The test also requires a critical value of “t.” If you’re in a stats class, this value is arrived at by consulting a table. You rely on the degrees of freedom (df, which annoyingly can be conflated with “df” for “data frame” in R parlance) and the desired significane level to get this number. Use the value for “two-tailed test” (alpha/2, not alpha, as far as consulting that grid is concerned). I use the qt() function to get this value, with “.975” as the “significance” argument and “length(units)-2” as the “degrees of freedom” argument.
I would go as far as to say the main goal of this post is to break down the authors’ material into usable code chunks as much as possible. The more you look at regression equations (especially the equations that define the components) the more it begins to look like some hellish algebraic stew. It can be very handy to have all of the components and subcomponents of the equations easily identified and encapsulated in variables so we can plug and play and let R do the heavy lifting. All of this is accomplished on the mathematical end already (what else is math at its heart if not a way to “name” the previously unknown?), but writing code to handle these tests will require coming up with our own variables in which to store the components.
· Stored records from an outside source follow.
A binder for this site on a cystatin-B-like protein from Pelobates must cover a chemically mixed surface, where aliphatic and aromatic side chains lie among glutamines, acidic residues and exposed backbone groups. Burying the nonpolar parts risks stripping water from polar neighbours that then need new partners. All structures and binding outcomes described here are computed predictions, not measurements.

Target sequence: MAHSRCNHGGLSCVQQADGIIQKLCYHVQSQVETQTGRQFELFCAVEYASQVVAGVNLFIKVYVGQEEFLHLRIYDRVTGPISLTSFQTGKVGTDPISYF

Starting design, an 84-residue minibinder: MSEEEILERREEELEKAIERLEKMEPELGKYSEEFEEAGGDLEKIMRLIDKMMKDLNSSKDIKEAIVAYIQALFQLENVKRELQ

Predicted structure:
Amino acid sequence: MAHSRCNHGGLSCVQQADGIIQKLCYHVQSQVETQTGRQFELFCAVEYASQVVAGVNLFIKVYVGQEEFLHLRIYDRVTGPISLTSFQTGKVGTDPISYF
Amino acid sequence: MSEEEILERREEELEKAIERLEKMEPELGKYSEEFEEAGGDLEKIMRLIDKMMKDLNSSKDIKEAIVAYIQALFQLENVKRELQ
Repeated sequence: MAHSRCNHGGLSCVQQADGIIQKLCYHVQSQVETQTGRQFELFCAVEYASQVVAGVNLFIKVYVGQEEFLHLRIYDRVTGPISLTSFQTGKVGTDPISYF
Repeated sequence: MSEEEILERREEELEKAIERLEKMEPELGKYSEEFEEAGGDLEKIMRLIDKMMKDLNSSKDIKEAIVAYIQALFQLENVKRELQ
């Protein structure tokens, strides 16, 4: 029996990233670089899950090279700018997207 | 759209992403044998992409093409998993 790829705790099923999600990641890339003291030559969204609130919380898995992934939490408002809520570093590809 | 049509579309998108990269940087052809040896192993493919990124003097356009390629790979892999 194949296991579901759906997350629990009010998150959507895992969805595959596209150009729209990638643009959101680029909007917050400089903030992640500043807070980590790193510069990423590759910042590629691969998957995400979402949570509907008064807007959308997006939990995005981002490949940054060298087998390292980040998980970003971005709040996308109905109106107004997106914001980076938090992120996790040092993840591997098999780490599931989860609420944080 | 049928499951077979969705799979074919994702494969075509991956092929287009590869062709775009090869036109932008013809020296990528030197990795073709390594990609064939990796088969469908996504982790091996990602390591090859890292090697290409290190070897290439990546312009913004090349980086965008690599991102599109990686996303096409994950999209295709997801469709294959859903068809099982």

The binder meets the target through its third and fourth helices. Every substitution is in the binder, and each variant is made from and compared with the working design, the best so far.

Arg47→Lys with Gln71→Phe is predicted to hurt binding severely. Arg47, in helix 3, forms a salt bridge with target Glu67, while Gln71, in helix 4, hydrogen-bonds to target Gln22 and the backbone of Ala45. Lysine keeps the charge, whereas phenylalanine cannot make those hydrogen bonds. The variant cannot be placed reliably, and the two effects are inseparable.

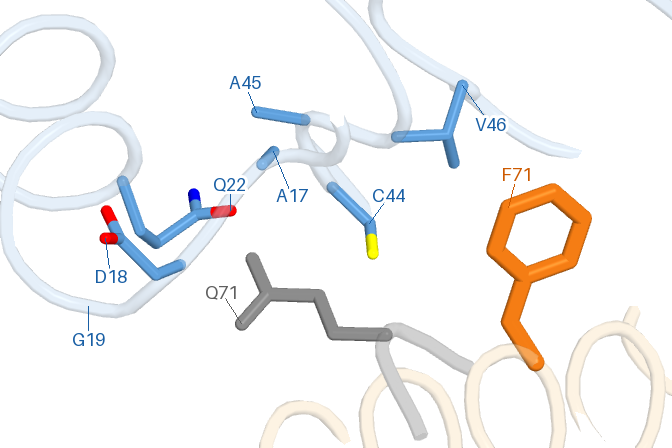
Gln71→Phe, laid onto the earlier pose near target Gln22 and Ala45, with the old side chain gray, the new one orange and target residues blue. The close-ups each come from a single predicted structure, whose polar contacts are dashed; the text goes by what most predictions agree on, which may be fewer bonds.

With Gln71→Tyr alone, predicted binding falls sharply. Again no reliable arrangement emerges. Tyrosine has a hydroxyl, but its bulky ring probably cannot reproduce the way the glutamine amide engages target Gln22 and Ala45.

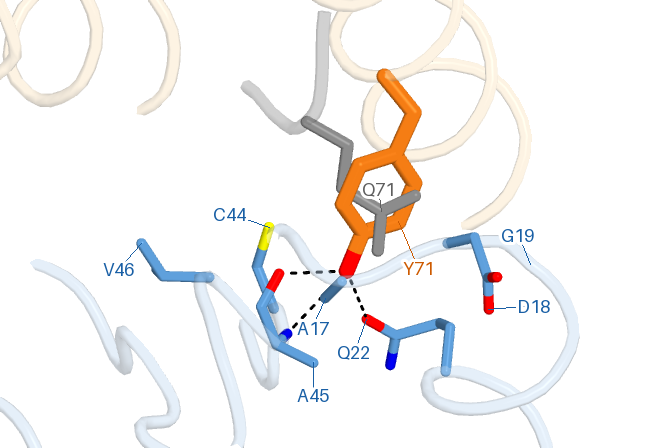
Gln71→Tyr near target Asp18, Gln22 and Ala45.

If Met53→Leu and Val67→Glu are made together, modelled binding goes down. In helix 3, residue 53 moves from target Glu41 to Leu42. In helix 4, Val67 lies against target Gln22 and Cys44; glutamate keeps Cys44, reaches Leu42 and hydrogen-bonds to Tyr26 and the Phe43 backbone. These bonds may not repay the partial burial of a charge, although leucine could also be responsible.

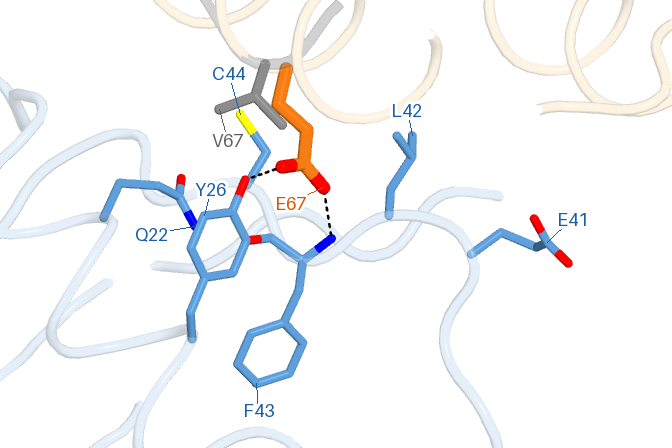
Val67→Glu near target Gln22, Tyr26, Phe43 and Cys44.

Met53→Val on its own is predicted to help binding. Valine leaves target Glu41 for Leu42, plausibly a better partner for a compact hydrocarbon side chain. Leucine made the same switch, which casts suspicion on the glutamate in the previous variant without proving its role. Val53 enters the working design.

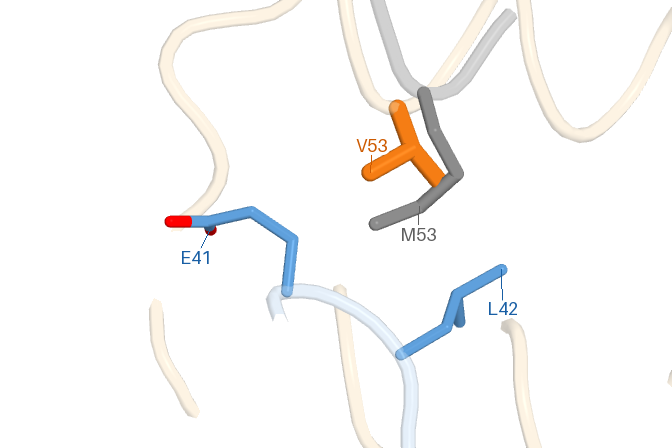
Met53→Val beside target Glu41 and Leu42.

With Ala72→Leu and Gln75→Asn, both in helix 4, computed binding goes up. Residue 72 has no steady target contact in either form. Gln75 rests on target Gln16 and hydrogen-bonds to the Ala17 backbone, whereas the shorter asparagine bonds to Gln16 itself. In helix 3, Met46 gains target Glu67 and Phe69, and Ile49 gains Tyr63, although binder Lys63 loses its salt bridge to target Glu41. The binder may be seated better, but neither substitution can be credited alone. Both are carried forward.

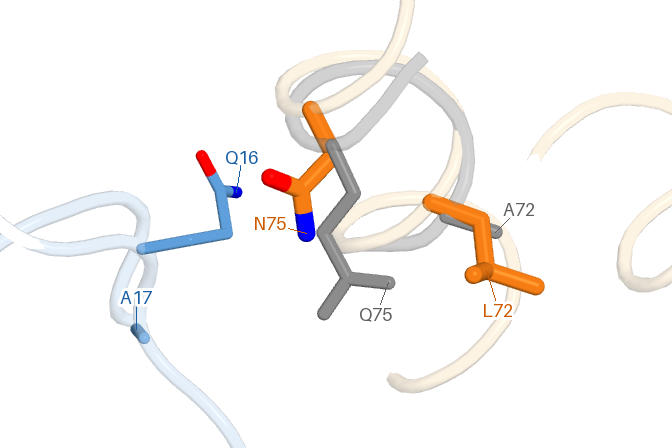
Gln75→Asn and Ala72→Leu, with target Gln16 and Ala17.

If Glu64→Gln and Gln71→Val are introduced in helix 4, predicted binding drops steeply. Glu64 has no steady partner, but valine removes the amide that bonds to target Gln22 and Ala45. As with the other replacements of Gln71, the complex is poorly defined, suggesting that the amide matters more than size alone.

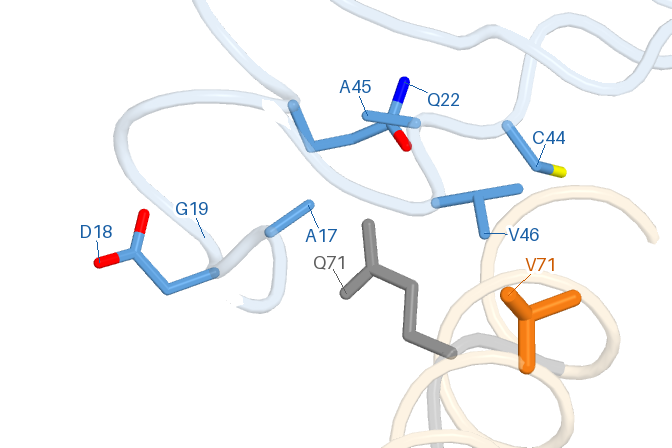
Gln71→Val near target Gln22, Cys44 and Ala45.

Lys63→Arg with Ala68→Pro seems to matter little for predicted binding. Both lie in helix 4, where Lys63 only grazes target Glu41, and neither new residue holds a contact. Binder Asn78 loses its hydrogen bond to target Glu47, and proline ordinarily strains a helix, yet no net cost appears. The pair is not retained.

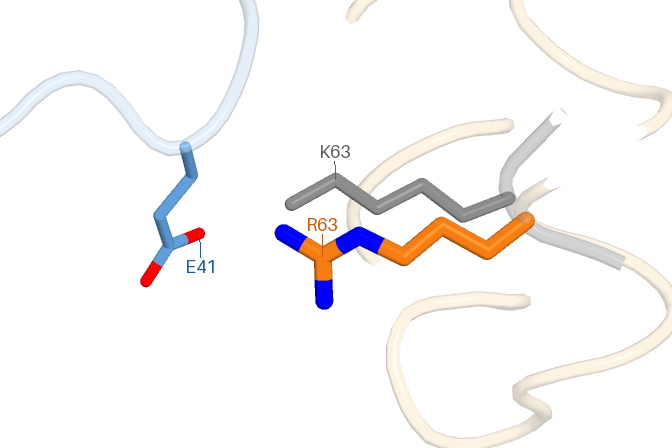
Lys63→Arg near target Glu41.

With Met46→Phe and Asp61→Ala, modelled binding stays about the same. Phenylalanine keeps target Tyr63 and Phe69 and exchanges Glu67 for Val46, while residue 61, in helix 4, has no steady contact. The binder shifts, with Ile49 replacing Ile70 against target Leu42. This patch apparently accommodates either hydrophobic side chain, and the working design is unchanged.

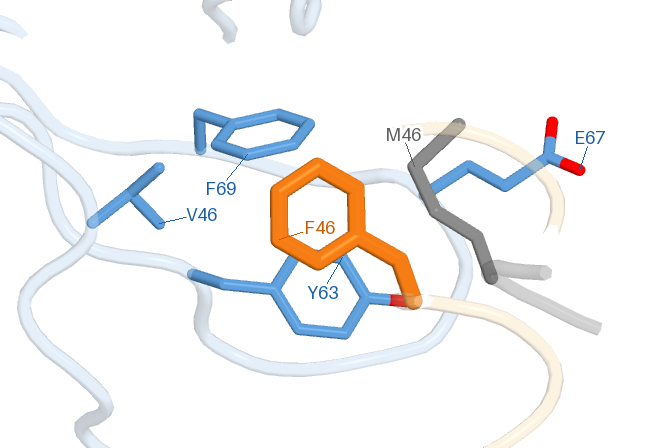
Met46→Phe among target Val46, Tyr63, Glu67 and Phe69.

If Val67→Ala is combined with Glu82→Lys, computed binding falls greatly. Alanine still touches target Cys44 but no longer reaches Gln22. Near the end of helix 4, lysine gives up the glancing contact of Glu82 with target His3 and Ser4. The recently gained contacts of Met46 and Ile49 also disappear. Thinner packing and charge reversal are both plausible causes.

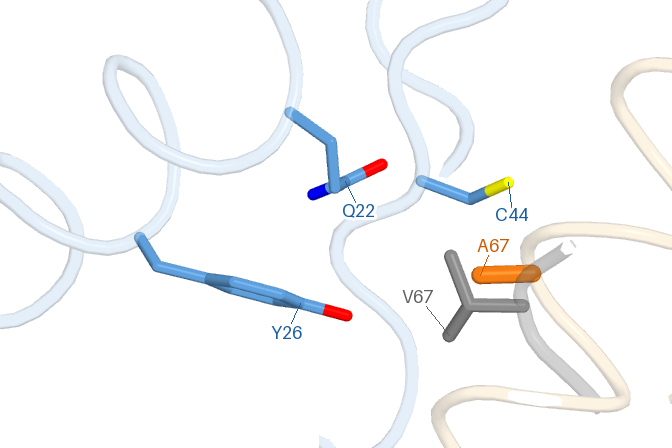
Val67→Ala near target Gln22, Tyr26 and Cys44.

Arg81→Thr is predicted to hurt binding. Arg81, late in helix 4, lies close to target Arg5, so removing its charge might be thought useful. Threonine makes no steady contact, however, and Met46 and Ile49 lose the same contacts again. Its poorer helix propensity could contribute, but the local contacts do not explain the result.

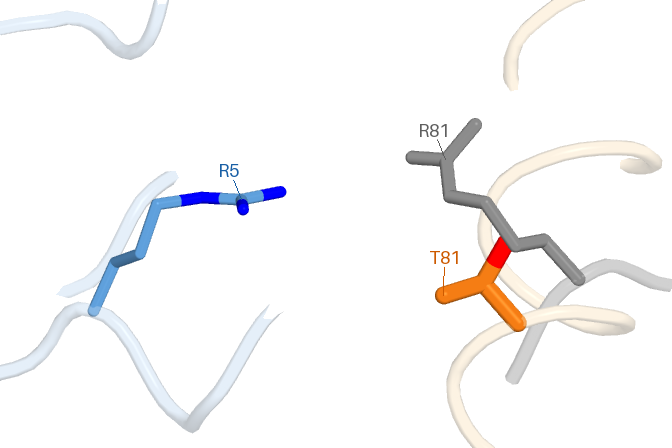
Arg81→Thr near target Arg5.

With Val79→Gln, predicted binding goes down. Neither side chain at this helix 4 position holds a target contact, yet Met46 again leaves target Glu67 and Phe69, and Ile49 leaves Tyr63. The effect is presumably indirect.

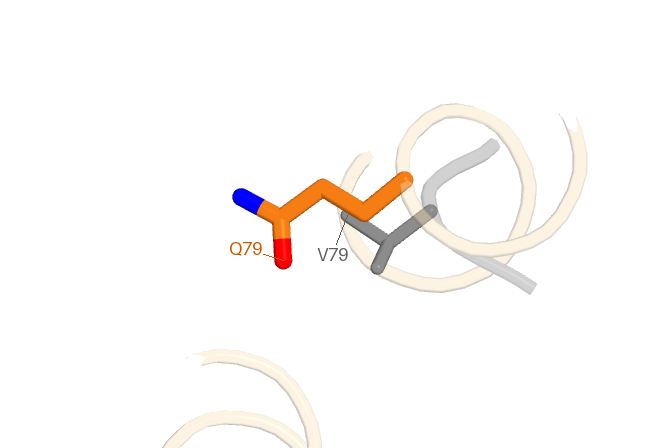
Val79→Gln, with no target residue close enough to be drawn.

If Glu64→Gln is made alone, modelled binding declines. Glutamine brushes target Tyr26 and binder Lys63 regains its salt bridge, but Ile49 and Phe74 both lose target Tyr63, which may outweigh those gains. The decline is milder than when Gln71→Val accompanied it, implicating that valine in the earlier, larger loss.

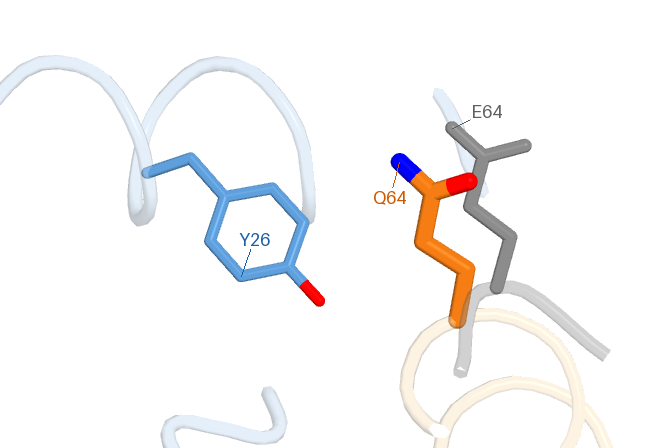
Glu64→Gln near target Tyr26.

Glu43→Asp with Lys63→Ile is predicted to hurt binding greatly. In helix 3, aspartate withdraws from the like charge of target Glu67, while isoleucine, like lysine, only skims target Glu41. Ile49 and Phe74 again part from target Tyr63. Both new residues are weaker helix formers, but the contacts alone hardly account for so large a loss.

Let’s do this now with the components of the hypothesis test.
# test explanatory variable
# test Ho(B1=0) where B1 denotes the regression coefficient of x on y
b1coef <- modelcoefs[2,1] # returns a single number (B1 value)
b1coef
## [1] 15.50877
b1se <- modelcoefs[2,2] # returns s.e. of B1
b1se
## [1] 0.5049813
b1tstat <- modelcoefs[2,3] # returns t value for testing Ho(B1=0)
b1tstat
## [1] 30.71158
b1pval <- modelcoefs[2,4] # returns p value
b1pval
## [1] 8.916254e-13
b1tcrit <- qt(.975, length(units)-2)
b1tcrit
## [1] 2.178813
# returns critical t value at 95% level of significance (two-tailed test, 1-(alpha/2) = .975)
I created a variable named “adequate” that holds the result of that test. It returns “TRUE” if the t stat exceeds the hypothesized critical value of t, and “FALSE” otherwise.
adequate <- b1tstat > b1tcrit # returns TRUE if explanatory variable is appropriate
adequate
## [1] TRUE
In the follow-up post I will wrap that test in a function that can be used on any data set resembling the toy example from Chapter One. Then I’ll get into the last bit of the chapter, which covers confidence and prediction intervals and an expanded case of the repair time data (in which additional variables call the model into question).